WHAT YOU WILL DO: Could you show each line of the records that contains the word "Substitutions"?

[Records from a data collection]
---
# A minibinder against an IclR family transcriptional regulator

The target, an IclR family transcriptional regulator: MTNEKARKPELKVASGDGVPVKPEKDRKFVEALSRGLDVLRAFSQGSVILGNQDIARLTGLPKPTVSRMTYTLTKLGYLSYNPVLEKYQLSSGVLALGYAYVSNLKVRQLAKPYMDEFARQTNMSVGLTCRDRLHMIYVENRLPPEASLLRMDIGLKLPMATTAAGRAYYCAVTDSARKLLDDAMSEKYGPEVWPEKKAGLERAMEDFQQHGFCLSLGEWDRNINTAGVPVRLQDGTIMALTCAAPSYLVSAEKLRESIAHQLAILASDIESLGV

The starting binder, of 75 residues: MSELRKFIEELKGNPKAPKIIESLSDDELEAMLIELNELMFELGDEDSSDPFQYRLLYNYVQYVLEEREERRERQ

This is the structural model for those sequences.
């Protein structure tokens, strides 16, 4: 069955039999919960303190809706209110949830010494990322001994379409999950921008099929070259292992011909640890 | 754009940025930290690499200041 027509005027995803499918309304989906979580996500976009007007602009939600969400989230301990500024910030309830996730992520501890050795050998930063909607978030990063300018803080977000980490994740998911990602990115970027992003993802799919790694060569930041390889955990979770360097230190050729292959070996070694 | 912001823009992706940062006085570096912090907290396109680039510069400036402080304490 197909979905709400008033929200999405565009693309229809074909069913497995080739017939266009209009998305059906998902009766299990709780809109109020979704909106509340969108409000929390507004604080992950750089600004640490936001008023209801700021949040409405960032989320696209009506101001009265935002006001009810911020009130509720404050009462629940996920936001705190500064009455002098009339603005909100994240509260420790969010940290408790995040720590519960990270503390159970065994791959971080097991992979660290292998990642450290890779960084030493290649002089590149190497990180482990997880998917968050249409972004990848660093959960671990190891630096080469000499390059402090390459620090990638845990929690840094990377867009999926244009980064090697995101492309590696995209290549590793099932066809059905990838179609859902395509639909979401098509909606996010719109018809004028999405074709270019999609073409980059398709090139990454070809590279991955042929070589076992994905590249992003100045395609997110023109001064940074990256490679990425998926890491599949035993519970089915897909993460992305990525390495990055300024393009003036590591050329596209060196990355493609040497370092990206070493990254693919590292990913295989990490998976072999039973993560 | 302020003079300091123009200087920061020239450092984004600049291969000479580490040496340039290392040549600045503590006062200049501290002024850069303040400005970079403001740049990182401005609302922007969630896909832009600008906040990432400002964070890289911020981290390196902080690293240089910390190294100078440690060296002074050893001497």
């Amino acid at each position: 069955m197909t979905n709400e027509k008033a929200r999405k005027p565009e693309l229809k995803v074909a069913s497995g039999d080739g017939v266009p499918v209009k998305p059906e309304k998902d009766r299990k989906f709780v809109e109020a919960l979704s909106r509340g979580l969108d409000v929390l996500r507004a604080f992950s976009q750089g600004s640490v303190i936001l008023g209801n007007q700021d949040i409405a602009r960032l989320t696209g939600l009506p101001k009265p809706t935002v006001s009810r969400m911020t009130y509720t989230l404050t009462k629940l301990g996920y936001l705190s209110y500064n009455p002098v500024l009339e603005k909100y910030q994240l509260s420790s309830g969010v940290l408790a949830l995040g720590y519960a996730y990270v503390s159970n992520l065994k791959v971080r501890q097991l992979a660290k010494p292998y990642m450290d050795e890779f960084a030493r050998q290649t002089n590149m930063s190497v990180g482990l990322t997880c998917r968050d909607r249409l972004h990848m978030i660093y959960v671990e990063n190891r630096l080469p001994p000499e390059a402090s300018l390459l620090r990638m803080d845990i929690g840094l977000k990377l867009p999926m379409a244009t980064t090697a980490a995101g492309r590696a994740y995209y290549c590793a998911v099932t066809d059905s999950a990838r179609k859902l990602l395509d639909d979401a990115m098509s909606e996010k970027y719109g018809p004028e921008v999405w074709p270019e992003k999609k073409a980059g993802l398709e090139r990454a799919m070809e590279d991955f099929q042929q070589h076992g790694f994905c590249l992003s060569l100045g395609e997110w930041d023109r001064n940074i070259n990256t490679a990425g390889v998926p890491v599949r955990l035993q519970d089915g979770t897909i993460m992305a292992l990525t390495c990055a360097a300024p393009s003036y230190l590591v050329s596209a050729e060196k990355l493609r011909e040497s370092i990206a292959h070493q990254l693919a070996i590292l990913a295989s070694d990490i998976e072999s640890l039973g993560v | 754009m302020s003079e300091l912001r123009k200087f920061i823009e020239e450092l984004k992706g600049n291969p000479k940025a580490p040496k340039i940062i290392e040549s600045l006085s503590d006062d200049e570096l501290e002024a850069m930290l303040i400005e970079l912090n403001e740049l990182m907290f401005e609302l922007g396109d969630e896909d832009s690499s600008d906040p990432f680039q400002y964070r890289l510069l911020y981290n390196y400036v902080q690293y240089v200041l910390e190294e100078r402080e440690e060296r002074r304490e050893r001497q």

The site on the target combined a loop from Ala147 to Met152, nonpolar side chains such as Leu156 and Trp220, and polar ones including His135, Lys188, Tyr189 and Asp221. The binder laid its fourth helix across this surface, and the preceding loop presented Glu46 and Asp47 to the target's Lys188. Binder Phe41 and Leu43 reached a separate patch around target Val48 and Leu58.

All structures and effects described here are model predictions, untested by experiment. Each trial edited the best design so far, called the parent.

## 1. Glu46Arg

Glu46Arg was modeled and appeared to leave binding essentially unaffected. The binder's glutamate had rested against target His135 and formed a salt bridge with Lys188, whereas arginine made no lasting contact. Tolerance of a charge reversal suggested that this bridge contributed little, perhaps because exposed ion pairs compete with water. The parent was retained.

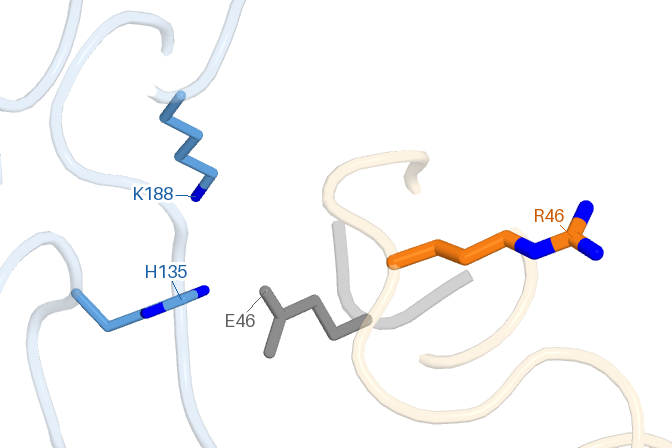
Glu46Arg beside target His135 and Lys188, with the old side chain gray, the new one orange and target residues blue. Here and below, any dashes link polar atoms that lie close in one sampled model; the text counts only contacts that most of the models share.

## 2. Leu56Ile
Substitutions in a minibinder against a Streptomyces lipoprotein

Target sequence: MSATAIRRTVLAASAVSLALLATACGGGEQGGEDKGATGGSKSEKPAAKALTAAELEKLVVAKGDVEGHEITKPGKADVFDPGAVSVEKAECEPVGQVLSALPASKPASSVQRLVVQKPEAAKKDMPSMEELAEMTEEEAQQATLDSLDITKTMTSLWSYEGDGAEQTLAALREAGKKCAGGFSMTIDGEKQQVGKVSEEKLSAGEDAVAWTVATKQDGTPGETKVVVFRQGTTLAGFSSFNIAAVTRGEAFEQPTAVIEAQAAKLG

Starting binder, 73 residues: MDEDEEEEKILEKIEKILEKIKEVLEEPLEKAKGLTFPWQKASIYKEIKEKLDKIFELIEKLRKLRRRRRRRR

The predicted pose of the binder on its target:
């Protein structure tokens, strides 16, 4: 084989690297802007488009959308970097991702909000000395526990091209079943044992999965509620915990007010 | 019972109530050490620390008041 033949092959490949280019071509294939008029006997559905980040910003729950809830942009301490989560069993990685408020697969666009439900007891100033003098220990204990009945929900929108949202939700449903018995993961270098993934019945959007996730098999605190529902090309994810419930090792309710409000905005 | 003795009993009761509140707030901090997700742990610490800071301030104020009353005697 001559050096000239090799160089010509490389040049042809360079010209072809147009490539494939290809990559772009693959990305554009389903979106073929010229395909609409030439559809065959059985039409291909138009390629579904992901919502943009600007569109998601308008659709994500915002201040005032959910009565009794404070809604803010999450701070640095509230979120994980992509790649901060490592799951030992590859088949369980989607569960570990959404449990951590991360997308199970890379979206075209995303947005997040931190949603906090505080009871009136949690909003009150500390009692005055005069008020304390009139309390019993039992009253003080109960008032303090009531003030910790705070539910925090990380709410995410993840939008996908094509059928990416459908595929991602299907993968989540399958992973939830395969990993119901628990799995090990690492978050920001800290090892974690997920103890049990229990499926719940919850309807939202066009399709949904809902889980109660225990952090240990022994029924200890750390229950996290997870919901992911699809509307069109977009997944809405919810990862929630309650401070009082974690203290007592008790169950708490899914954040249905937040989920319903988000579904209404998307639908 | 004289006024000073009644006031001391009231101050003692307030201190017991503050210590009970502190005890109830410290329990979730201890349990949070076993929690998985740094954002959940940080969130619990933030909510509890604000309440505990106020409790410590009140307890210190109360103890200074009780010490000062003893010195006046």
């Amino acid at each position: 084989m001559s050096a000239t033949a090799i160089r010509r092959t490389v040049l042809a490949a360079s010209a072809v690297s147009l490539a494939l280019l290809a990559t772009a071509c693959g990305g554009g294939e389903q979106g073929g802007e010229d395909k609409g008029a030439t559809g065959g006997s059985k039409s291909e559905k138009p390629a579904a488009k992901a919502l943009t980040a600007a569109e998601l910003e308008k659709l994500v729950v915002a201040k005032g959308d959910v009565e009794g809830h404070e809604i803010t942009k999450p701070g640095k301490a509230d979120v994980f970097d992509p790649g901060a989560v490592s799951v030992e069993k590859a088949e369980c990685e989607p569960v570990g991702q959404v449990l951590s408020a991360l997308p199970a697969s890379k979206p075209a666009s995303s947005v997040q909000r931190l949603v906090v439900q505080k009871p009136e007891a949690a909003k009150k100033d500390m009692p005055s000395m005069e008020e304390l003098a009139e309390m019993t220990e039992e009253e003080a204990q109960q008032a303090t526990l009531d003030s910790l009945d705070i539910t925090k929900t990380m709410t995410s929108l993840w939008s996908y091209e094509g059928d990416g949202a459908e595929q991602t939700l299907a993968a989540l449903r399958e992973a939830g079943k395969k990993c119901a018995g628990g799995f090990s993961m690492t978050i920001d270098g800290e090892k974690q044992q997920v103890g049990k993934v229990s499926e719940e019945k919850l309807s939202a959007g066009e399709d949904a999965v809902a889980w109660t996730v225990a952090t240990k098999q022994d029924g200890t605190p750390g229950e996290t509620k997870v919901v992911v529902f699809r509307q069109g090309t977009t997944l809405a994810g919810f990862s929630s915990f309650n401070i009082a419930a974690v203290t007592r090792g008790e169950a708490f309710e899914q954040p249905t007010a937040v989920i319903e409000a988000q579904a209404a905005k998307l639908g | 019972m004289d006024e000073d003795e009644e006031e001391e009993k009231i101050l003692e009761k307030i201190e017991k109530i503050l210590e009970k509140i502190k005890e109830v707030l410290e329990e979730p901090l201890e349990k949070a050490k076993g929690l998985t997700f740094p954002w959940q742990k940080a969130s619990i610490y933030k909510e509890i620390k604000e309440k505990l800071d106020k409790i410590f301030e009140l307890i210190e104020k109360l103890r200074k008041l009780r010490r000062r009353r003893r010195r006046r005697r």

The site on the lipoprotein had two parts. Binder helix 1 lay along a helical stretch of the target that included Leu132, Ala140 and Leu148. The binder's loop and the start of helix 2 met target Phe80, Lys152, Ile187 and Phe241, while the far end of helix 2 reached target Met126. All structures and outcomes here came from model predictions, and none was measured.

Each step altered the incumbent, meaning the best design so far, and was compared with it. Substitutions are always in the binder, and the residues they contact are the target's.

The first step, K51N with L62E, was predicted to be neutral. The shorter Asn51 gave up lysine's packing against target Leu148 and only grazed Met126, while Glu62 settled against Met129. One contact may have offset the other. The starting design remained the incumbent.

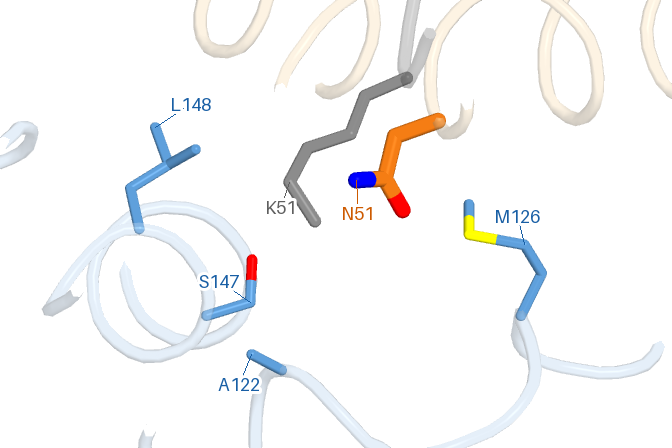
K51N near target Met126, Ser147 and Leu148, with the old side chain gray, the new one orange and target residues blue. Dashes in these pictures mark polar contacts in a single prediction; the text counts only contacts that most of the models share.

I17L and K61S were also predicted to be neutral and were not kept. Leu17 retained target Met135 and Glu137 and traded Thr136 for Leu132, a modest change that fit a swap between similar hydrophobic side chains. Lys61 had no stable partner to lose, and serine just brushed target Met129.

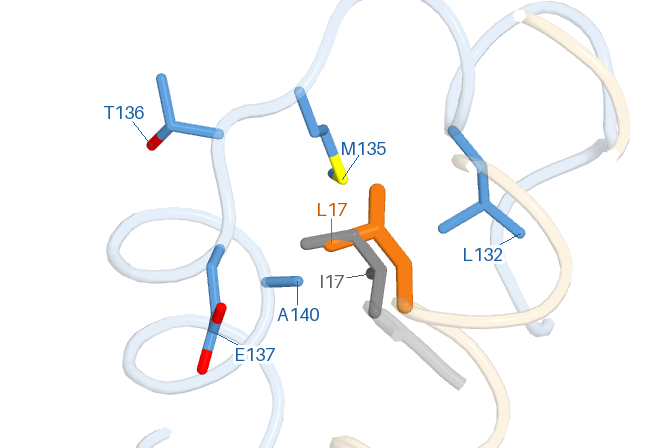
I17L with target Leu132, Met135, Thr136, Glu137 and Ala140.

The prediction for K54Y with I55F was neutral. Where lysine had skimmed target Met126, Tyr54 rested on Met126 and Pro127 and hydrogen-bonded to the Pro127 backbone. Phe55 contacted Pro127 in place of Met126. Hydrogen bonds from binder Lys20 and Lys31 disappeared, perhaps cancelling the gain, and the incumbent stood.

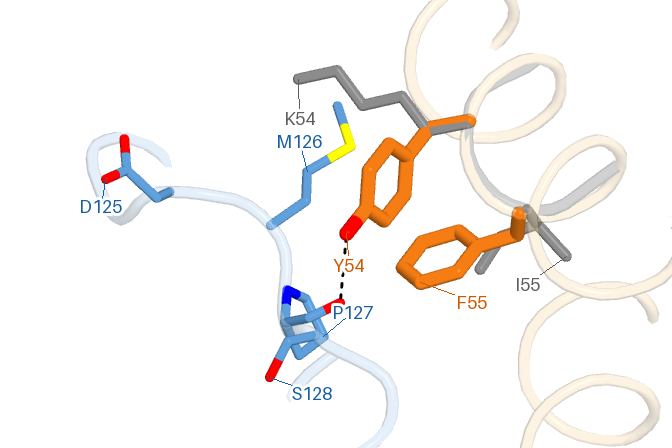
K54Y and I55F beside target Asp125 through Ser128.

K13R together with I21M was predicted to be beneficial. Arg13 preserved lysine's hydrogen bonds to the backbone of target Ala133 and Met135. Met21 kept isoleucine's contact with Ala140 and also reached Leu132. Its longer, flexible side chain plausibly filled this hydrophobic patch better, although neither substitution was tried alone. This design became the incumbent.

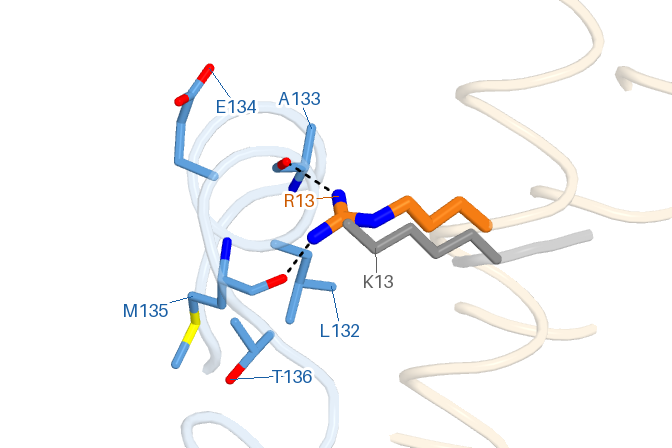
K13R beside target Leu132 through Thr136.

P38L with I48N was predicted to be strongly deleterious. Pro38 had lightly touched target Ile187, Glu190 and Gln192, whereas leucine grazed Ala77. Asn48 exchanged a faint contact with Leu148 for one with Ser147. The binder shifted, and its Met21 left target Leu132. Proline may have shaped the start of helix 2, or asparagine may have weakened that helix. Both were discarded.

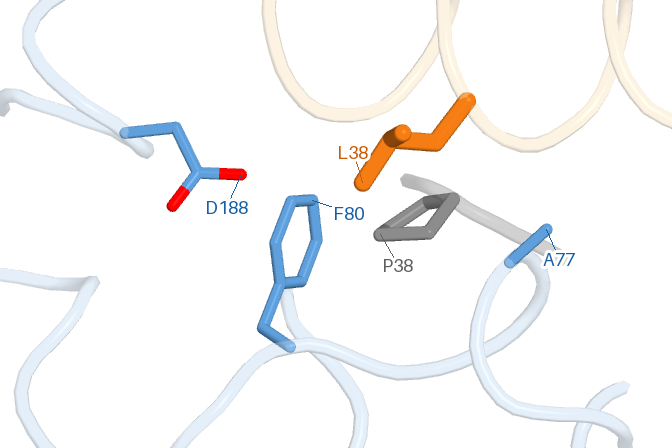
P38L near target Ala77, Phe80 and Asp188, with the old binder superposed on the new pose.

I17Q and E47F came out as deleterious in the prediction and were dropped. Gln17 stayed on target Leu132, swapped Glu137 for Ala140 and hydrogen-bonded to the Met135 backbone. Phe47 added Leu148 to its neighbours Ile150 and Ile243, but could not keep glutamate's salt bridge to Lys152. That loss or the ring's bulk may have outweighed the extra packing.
---
RESULT BELOW:
Substitutions in a minibinder against a Streptomyces lipoprotein
Each step altered the incumbent, meaning the best design so far, and was compared with it. Substitutions are always in the binder, and the residues they contact are the target's.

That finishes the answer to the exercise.